Our client is a manufacturer of steel structures and industrial components, delivering projects for construction, energy, and heavy industry. The organization managed an extensive documentation repository covering execution designs, process instructions, material certificates, contract records, and archived offers. Access to this data had to be strictly controlled, and its processing was governed by internal security procedures as well as contractual clauses agreed with key customers.

Previous attempts to use AI tools remained at the conceptual stage due to a lack of confidentiality guarantees in cloud solutions. The company was looking for a way to support technical and bid teams in working with documentation without violating strict information security rules.

Deployment of a Local LLM (On-prem AI) as a Secure Knowledge Assistant in the Metal and Manufacturing Industry

Challenge

The main barrier was security, which prevented the use of public AI tools. Engineers and bid teams spent a significant portion of their time manually searching for relevant clauses in project documentation, standards, and archived contracts.
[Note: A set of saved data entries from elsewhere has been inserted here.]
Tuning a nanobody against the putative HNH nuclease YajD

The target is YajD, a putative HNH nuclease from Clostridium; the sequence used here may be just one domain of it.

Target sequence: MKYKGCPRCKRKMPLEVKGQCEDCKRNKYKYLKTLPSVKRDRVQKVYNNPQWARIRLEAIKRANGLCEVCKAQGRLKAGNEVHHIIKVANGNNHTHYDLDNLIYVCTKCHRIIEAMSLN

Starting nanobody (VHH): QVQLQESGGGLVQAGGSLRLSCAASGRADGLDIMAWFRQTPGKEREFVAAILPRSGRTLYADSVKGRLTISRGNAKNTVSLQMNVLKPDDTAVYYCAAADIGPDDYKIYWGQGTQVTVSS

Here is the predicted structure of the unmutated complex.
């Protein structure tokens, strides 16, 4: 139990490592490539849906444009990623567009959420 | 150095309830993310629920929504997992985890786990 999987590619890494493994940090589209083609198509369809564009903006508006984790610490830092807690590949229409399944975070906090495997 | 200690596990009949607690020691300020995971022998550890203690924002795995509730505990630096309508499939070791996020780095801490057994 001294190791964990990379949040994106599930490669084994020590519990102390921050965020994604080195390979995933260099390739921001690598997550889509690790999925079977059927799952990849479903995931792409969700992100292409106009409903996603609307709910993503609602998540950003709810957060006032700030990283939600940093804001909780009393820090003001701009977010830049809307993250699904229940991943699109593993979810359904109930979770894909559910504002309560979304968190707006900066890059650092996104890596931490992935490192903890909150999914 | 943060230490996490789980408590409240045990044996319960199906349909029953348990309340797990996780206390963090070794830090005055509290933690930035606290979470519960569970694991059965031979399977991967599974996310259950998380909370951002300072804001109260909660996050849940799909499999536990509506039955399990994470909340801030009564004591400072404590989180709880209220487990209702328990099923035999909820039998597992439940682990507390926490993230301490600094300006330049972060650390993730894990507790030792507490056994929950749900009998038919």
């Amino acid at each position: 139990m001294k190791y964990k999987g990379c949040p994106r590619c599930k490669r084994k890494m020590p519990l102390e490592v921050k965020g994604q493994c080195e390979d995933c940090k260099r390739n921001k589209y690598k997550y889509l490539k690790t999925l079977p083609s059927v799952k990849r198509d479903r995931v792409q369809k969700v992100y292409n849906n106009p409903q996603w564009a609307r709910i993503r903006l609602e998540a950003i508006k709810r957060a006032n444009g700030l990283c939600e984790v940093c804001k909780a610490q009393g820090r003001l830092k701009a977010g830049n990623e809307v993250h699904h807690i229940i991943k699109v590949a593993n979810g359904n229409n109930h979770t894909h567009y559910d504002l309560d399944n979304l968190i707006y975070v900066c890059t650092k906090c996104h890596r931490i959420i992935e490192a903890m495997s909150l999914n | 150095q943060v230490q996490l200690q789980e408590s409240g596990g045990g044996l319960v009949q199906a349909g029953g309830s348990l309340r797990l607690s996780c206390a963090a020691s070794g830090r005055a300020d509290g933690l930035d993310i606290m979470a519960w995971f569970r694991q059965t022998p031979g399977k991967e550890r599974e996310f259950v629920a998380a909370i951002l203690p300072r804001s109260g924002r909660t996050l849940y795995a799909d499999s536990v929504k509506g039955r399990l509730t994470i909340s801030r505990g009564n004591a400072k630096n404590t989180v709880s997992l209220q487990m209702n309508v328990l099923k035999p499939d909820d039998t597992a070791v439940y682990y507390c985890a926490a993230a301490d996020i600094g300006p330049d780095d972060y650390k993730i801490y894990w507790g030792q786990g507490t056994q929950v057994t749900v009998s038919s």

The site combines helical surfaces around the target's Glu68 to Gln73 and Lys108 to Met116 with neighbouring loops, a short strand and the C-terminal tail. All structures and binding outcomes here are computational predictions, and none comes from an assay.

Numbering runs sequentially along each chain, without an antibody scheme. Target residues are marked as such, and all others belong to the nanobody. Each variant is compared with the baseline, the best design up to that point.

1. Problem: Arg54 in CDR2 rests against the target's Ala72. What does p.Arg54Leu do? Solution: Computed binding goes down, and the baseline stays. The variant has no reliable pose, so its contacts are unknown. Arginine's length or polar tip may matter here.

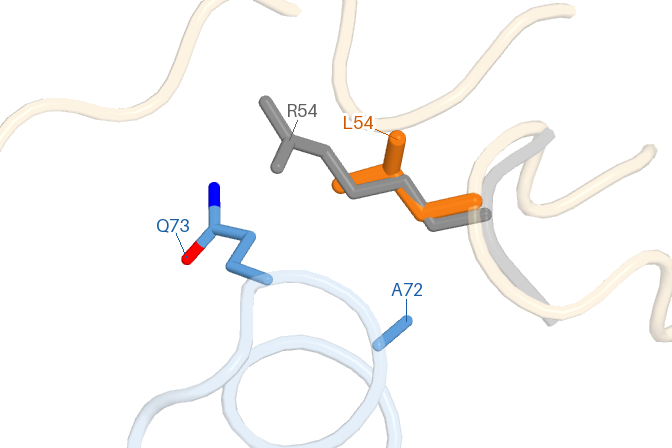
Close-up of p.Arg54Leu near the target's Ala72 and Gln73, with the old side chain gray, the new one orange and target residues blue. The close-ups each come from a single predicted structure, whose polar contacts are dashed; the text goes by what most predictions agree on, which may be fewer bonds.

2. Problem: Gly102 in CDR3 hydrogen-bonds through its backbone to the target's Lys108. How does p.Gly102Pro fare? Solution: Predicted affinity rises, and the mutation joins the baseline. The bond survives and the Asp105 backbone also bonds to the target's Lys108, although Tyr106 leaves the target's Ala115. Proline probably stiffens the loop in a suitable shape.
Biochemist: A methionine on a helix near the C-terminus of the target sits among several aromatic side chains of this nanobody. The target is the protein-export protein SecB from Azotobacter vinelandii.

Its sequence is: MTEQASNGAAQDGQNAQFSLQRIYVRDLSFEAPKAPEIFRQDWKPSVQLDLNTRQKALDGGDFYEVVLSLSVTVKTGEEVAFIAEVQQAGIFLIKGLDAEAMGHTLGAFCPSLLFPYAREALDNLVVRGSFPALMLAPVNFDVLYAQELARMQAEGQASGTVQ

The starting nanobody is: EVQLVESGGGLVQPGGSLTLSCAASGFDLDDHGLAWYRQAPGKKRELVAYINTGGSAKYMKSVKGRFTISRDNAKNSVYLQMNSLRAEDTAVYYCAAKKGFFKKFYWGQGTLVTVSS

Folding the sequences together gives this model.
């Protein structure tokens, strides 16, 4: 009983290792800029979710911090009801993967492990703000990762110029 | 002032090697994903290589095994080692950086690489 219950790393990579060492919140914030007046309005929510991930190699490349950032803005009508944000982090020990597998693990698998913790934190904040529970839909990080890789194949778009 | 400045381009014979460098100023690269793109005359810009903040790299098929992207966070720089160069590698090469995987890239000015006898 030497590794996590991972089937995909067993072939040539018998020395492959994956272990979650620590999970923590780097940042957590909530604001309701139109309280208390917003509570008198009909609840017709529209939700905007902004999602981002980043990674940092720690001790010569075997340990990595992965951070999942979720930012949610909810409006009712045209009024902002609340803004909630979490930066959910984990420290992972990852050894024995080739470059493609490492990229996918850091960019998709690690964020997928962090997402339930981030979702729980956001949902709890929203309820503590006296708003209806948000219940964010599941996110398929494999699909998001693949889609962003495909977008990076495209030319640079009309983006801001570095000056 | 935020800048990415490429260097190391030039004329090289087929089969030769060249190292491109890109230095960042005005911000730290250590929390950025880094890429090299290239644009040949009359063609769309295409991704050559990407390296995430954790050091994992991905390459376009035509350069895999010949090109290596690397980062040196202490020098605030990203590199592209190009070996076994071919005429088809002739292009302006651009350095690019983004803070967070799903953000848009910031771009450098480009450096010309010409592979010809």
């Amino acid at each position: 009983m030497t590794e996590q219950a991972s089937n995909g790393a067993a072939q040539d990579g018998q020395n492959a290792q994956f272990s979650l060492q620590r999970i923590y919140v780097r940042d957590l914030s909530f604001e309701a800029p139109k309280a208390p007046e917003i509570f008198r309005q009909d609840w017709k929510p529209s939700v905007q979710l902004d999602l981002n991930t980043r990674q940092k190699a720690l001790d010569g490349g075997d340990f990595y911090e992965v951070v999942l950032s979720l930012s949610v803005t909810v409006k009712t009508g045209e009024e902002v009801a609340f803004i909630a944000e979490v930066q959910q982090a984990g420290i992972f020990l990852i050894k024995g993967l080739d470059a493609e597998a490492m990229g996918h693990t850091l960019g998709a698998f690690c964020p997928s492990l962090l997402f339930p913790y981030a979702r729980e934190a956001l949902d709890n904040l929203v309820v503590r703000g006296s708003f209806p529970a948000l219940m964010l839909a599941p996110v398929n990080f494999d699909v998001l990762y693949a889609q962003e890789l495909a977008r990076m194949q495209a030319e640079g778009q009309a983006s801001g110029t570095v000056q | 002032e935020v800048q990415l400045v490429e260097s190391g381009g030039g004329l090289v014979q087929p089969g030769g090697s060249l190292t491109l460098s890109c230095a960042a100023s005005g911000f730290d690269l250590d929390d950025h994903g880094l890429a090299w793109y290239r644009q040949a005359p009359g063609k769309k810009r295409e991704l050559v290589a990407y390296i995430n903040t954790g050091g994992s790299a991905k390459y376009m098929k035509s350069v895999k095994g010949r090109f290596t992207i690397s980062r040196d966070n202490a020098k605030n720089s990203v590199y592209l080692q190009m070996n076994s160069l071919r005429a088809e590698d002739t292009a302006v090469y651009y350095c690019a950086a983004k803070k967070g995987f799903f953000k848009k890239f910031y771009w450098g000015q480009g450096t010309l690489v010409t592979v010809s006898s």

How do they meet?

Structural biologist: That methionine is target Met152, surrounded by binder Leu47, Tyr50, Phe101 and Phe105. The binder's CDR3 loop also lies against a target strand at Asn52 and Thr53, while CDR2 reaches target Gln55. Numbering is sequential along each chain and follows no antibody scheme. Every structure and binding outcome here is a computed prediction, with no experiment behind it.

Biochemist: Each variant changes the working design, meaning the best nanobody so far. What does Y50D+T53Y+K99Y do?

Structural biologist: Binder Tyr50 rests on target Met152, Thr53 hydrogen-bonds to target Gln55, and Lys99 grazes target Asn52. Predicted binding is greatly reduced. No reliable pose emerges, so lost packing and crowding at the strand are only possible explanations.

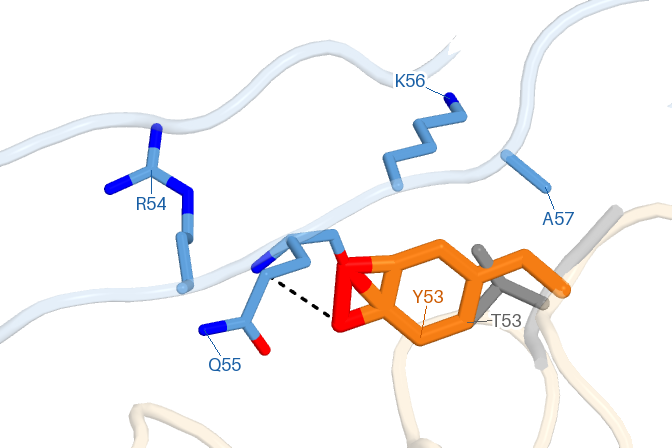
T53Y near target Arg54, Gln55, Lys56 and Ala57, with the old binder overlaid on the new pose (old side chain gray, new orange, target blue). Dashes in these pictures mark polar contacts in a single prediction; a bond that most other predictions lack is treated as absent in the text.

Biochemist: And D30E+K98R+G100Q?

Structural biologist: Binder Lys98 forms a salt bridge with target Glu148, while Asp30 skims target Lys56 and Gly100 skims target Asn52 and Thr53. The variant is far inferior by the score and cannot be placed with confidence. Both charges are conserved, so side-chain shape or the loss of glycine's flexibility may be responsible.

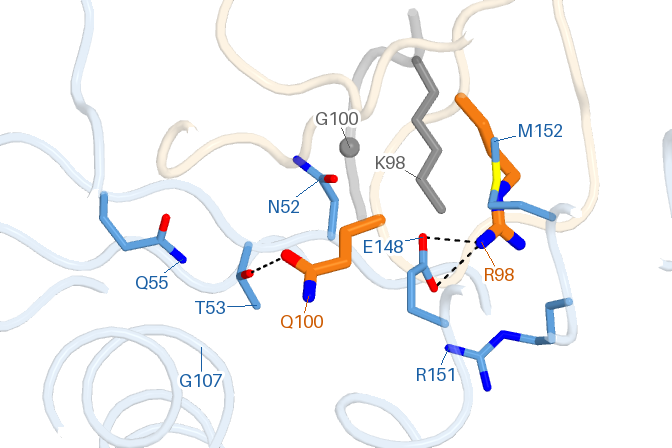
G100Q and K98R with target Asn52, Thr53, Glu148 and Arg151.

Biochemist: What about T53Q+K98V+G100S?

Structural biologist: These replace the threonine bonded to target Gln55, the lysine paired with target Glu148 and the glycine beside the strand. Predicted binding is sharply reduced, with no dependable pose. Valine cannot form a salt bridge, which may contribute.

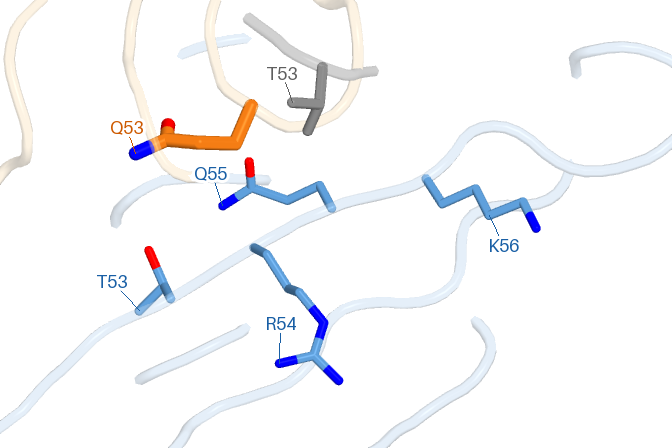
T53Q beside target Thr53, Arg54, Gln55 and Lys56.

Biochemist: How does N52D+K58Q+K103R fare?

For large tenders and infrastructure contracts, this process became a bottleneck, slowing down response times to RFQs.

An additional issue was the lack of a central, intelligent knowledge search system that could quickly surface specific technical and formal requirements. The organization also feared the risk of imprecise or unverified answers generated by AI models, which in a technical documentation context could lead to serious contractual consequences.

Our approach

We designed and implemented a Proof of Concept for a local AI assistant based on an on-premises architecture. The first step was to launch dedicated server infrastructure equipped with GPU accelerators, enabling the language model to run without any connection to external networks. Next, we implemented a vector search mechanism (RAG) that fed the model exclusively with documents stored in the client’s internal, secured repository.

As part of the pilot, we built an interface that allowed users to ask natural-language questions against a selected document base. The system was configured so that every answer was supported by a source citation, with precise pointers to the file and the relevant document section. This enabled verification of answer accuracy and eliminated the risk of model hallucinations. The project concluded with AI Governance guidelines defining data access rules and query monitoring principles.

Key platform features

  • A local LLM instance running entirely within the production facility’s infrastructure.
  • Semantic search across technical, bid, and contract documentation.
  • Precise source citations with exact references to files and document sections.
  • Integration with permission systems and granular access control.
  • Full logging of queries and responses for audit purposes.

Results

The pilot of the local AI assistant showed that the time required to analyze bid and technical documentation decreased by approximately 45%. Engineering teams gained the ability to search thousands of pages of documents almost instantly, enabling earlier identification of project risks. In user tests, answer accuracy exceeded 85%, while maintaining full control over data.

Over a three-year horizon, the ROI for a full rollout was estimated at approximately 200%. Savings came primarily from reducing labor hours spent on manual document analysis and lowering the risk of contractual errors.

Strategic impact

Deploying an on-premises LLM became the foundation of a new knowledge management culture within the manufacturing organization. The company protected its technological know-how and built a solid base for further automation of engineering and bid processes, without compromising data security.